For students who are more concerned about the spread of COVID-19 and their return to campus, Assistant Director for Equal Opportunity, ACCESS and Title IX Coordination Kim Kilgore said there are options.
“You can request an accommodation if you have a pre-existing condition or you are more immune-compromised or susceptible to [COVID-19]. You can contact our office, which is the EOA Title IX office if you have any questions, and we should be able to help you answer those questions, but the first line is to try to do a remote work request,” Kilgore said.
There are other accommodations being asked of residential students moving back on campus, according to Director of University Housing Mallory Sidarous.
“We are asking that students limit the number of guests that come with them to continue to support those de-densification efforts during move-in. We generally do not see a lot of guests coming back for spring move-in. It’s usually just the student returning back with maybe just an extra tote bag after the Winter break,” Sidarous said.
For students still on campus, there are resources that are still available and remaining open for them, according to Vice Chancellor for Administration Morris Taylor.

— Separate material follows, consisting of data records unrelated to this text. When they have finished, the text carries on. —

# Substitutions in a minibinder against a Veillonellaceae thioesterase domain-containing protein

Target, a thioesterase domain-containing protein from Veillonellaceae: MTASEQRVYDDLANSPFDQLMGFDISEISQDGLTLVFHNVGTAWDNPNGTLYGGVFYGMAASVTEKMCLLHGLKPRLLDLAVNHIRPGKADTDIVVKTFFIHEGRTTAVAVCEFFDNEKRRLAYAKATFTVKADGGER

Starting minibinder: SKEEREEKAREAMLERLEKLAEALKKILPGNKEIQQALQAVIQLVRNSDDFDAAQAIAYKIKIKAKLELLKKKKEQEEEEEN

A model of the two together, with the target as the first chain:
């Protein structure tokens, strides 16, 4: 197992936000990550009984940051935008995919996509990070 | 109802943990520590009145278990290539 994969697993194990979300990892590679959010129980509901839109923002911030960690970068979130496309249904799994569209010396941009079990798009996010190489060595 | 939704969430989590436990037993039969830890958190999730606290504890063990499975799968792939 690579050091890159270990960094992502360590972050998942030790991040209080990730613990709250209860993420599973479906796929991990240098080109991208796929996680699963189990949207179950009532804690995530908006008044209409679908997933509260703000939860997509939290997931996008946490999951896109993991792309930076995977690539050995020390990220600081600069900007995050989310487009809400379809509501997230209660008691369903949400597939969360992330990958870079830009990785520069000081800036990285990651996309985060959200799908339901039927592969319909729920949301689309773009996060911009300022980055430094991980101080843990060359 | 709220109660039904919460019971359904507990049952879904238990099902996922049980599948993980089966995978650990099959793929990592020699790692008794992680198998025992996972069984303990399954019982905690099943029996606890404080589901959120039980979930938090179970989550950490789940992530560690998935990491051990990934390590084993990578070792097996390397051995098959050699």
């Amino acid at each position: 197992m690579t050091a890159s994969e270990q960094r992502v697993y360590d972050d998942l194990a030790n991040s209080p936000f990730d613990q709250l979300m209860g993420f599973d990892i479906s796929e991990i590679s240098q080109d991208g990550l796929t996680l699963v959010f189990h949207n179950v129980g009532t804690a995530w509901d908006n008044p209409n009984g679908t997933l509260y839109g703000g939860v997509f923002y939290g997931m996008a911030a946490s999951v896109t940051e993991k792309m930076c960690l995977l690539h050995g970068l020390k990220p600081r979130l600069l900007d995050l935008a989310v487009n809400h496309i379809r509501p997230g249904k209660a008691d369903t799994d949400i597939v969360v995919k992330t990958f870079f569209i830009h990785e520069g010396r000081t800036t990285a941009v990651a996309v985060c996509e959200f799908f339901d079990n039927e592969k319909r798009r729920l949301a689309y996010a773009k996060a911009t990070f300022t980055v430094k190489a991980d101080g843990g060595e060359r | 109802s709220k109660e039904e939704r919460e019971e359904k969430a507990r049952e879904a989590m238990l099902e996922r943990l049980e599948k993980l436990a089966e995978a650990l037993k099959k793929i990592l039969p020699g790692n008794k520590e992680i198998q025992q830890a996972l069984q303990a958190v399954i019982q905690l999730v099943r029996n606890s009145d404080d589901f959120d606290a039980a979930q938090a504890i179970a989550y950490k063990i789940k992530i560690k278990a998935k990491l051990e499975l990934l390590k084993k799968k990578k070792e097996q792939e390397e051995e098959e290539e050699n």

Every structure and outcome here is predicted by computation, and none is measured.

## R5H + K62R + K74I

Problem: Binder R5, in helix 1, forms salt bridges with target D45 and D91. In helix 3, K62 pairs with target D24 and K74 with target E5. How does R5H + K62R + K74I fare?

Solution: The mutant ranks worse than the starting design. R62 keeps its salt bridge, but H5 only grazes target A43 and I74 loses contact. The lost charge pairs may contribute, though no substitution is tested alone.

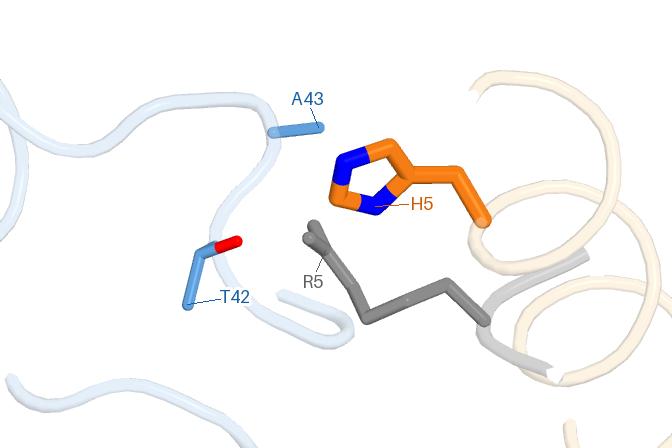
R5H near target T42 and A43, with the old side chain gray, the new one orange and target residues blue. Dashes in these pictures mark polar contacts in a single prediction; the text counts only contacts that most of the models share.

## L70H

“We ask supervisors to consider rotation schedules or modified employee schedules to achieve a balance of on-campus and remote work. Offices that provide critical student support to our on -the-ground and new students, please be mindful of what services will need to be available in-person, rather than remote, in this critical preparatory week, and make sure that your office has proper staffing to help students successfully transition to campus,” Taylor said.
Return to normalcy
For a full return back to campus, and a full return to a normal semester, Pembrook said there are many pieces that have to line up together.
“One of the questions that I know is one everyone’s mind is, ‘What exactly is the magic number? What’s the point at which we’ll know we can cross over back from an online environment, largely online, and be able to move back on the ground?’ And I would say it’s a combination of several factors,” Pembrook said. “One of them is that there’s an 8 percent threshold we’ve talked about all last year, so we hope to get that number below 8 percent. We hope to see a sustained downward trend in the overall omicron data throughout the state.”
Kruse said another way to expedite the transition back to campus is to get vaccinated. According to Greenwalt, there are many opportunities to do so.
“There is plenty of vaccine available in our area, and we’re very happy to collaborate with Madison County, as well as St. Clair County in order to get vaccines out for our campus community,” Greenwalt said.